Severe reticulocytopenia was also an additional feature seen in our patient. Thalassemia patients are known to have significantly lower serum levels of erythropoietin at steady state which may trigger neocytolysis during HS causing further destruction of erythroid precursors. A bone marrow analysis would be helpful to confirm the presence of erythropoiesis suppression. Another mechanism which could also contribute to reticulocytopenia is increased peripheral consumption of reticulocytes by hyperactive macrophages in the presence of preserved bone marrow activity of erythropoiesis.

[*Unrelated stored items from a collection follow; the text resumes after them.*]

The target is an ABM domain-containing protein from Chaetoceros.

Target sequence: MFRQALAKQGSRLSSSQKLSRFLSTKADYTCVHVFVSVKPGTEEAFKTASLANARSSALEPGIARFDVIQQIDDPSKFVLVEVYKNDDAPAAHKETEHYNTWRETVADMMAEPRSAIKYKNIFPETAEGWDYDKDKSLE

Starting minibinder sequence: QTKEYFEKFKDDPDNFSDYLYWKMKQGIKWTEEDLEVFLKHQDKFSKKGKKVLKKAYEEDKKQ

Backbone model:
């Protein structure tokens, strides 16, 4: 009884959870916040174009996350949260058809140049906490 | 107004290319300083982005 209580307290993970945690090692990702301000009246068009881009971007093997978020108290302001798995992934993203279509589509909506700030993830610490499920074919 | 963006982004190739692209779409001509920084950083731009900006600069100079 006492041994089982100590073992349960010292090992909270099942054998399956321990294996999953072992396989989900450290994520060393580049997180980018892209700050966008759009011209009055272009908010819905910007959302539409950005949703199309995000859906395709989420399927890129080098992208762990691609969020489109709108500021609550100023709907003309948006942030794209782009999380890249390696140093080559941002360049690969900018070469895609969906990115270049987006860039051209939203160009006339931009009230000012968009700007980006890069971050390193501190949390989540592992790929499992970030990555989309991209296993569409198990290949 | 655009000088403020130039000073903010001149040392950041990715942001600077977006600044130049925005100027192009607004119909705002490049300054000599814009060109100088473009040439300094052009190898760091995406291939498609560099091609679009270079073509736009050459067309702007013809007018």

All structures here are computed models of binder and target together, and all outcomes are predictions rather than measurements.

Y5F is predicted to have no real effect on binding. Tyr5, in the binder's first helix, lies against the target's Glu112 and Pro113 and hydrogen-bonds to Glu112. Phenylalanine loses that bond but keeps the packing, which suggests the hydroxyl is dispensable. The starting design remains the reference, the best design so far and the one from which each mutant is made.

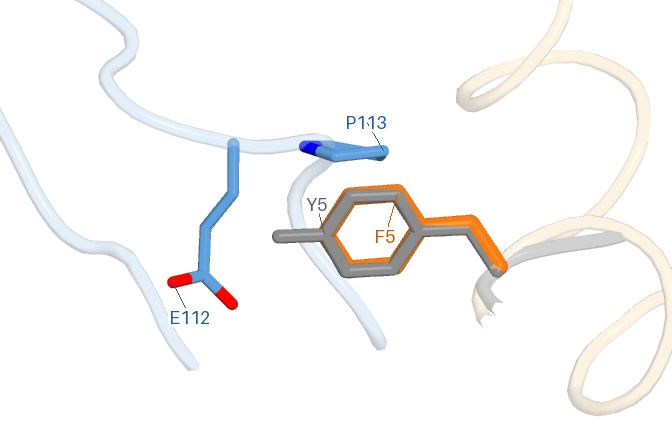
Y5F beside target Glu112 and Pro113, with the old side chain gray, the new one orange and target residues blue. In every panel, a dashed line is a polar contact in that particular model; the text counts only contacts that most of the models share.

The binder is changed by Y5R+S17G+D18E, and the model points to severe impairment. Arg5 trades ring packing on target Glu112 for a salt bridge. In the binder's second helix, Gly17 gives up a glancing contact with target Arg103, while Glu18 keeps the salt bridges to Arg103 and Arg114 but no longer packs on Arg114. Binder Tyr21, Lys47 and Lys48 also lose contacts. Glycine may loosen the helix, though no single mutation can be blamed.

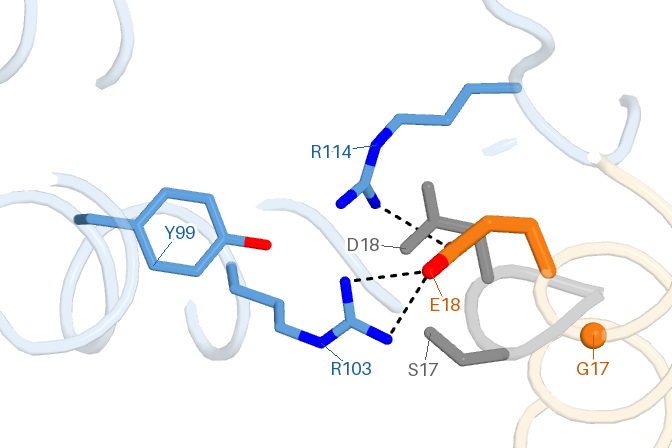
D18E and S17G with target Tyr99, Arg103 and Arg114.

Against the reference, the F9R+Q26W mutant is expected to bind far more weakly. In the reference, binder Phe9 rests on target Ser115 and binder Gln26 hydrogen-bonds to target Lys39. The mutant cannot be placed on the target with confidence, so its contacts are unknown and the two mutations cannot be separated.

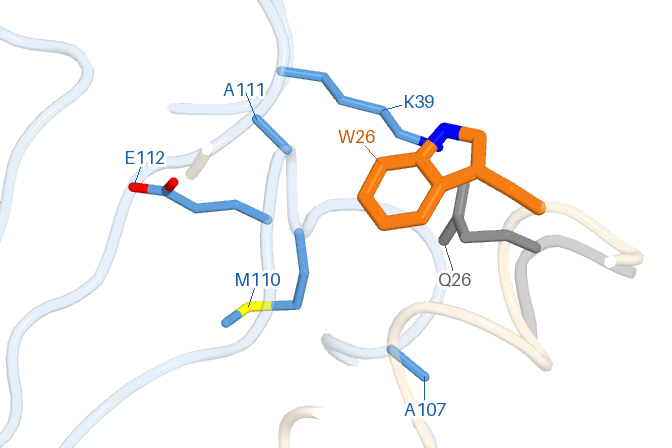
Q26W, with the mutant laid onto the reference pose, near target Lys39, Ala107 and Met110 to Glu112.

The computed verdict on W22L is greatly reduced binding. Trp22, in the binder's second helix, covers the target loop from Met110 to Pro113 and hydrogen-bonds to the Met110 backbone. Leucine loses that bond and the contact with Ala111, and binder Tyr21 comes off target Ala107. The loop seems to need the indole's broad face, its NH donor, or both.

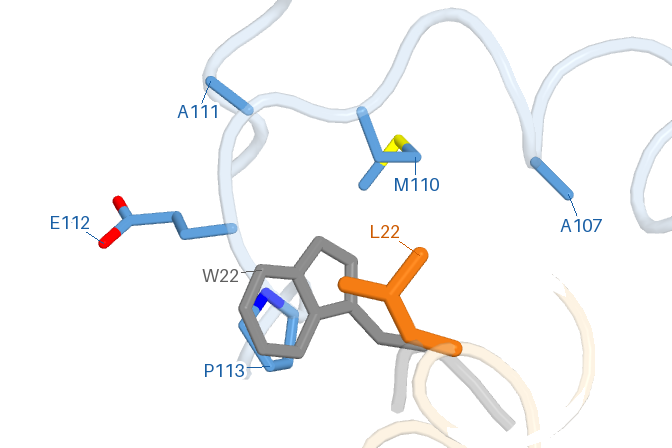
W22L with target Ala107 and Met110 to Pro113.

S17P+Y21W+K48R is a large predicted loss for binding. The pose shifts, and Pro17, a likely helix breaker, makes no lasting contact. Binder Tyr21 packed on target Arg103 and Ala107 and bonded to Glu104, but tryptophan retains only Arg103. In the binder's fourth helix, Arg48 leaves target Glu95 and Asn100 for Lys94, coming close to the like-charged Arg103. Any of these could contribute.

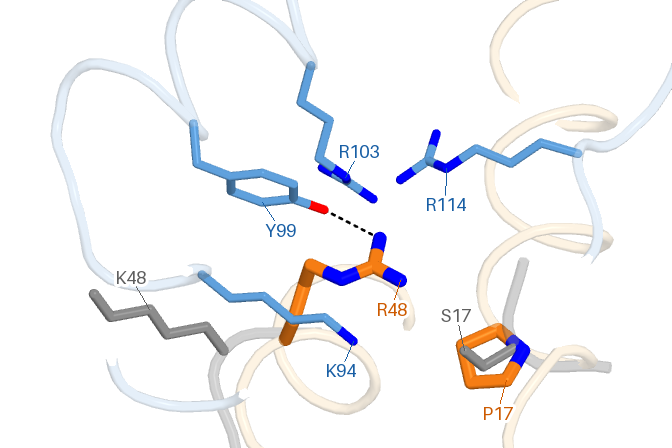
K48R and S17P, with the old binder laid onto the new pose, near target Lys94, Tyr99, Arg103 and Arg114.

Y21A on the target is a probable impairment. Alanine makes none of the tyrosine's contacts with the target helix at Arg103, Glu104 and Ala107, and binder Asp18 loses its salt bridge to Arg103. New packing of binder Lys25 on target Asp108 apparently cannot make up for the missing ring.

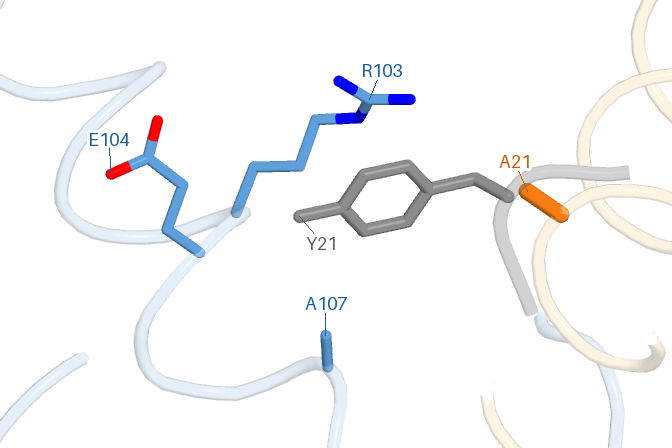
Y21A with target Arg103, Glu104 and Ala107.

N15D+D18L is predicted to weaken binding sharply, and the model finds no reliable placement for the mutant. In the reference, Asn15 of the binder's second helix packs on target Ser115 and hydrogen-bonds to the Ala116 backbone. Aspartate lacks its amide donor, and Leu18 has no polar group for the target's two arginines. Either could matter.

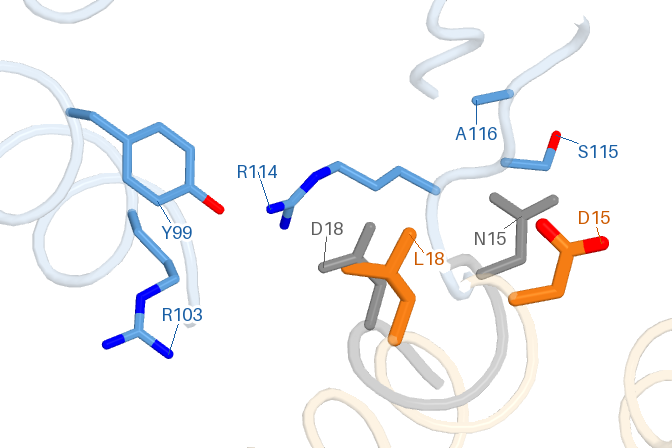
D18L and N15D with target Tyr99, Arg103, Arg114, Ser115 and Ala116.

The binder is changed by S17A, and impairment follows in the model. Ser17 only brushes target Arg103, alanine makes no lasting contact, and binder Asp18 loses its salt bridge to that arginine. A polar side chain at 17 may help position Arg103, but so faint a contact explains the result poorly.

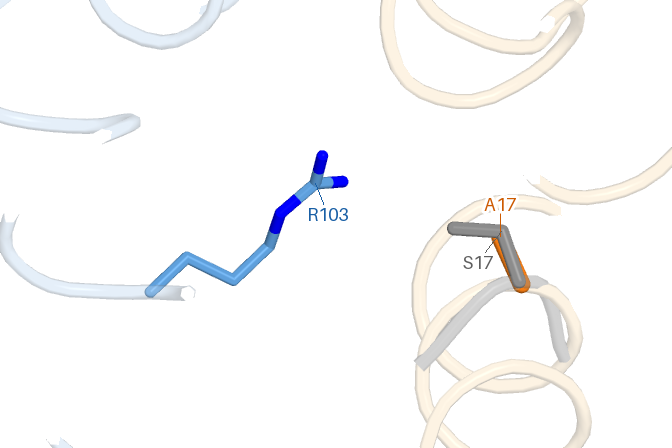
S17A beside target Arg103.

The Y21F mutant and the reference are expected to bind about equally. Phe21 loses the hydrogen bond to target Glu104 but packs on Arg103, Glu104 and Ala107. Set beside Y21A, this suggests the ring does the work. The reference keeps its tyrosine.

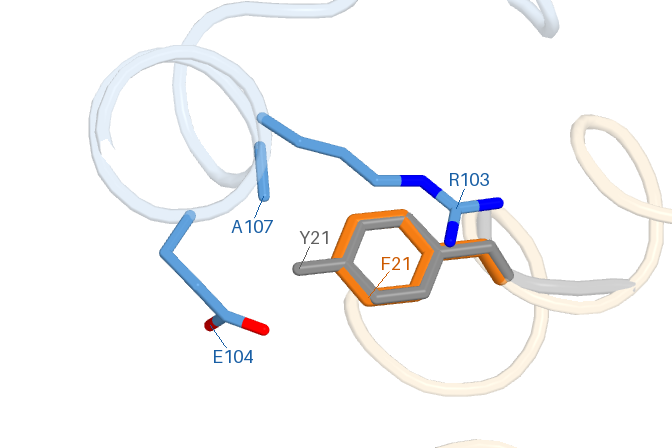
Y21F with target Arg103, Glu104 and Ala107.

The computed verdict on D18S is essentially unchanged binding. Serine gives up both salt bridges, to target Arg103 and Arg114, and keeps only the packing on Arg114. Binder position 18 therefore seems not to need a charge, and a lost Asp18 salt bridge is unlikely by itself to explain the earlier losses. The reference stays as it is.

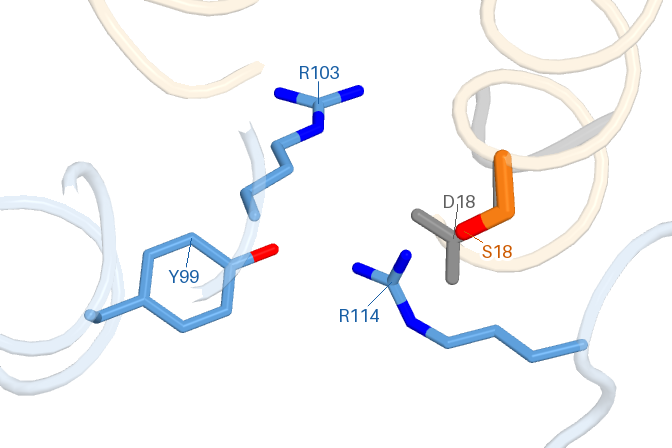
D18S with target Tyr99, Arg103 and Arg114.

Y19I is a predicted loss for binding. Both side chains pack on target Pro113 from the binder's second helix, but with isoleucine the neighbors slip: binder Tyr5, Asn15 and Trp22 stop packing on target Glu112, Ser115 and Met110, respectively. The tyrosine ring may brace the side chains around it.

Management of HS is largely dependent on the severity of anemia and degree of hemolysis. Blood transfusion should be avoided in the milder form of HS as they are known to exacerbate hemolysis. Combination therapy of IVIg and steroids are synergistic in suppressing macrophage activation and shortening hemolysis through immodulatory effects. Low dose IVIg at 0.4 g/kg daily for 5 days and intravenous methylprednisolone 500 mg daily for 2 days are recommended for the treatment of HS. In severe forms of HS, red blood cell transfusion may be required but should be given in the presence of IVIg‐steroid cover. Subcutaneous erythropoietin may have a role in direct stimulation of erythropoieis and preventing neocytolysis. Furthermore, since macrophage activation is an important mechanism in HS, anti‐CD20 monoclonal antibody such as rituximab 375 mg/m2 even at a single dose has shown response. It is interesting to note that eculizumab, a C5 convertase inhibitor which inhibits complement activation is promising in the treatment of HS in sickle cell anemia and may also confer such benefit in thalassemia. On another note, as hemolysis increases the risk of both arterial and venous thrombosis, it is imperative to ensure adequate anticoagulation prophylaxis is given during active HS. Splenectomy has a role in HS as it is known to resolve HS crisis in thalassemia. However, our patient declined splenectomy due to personal reasons.

CONCLUSION

A high index of suspicion of HS allows prompt institution of therapy resulting in good survival outcome. The occurrence of HS in our patient is possibly attributed to a constellation of multiple factors namely: chronic multiple transfusions, presence of anti‐Cw, macrophage hyperactivity, extramedullary hematopoiesis‐induced hypersplenism, and suppression of erythropoiesis.

CONFLICT OF INTEREST

The authors declare there are no conflicting interests.

AUTHOR CONTRIBUTIONS

GK: analyzed the data, designed the paper, and wrote the manuscript. JS made critical revisions and approved the final manuscript. Guarantor: Ganesh Kasinathan is the guarantor of this manuscript.

ETHICAL APPROVAL

Ethical approval is not required as this is not a clinical trial.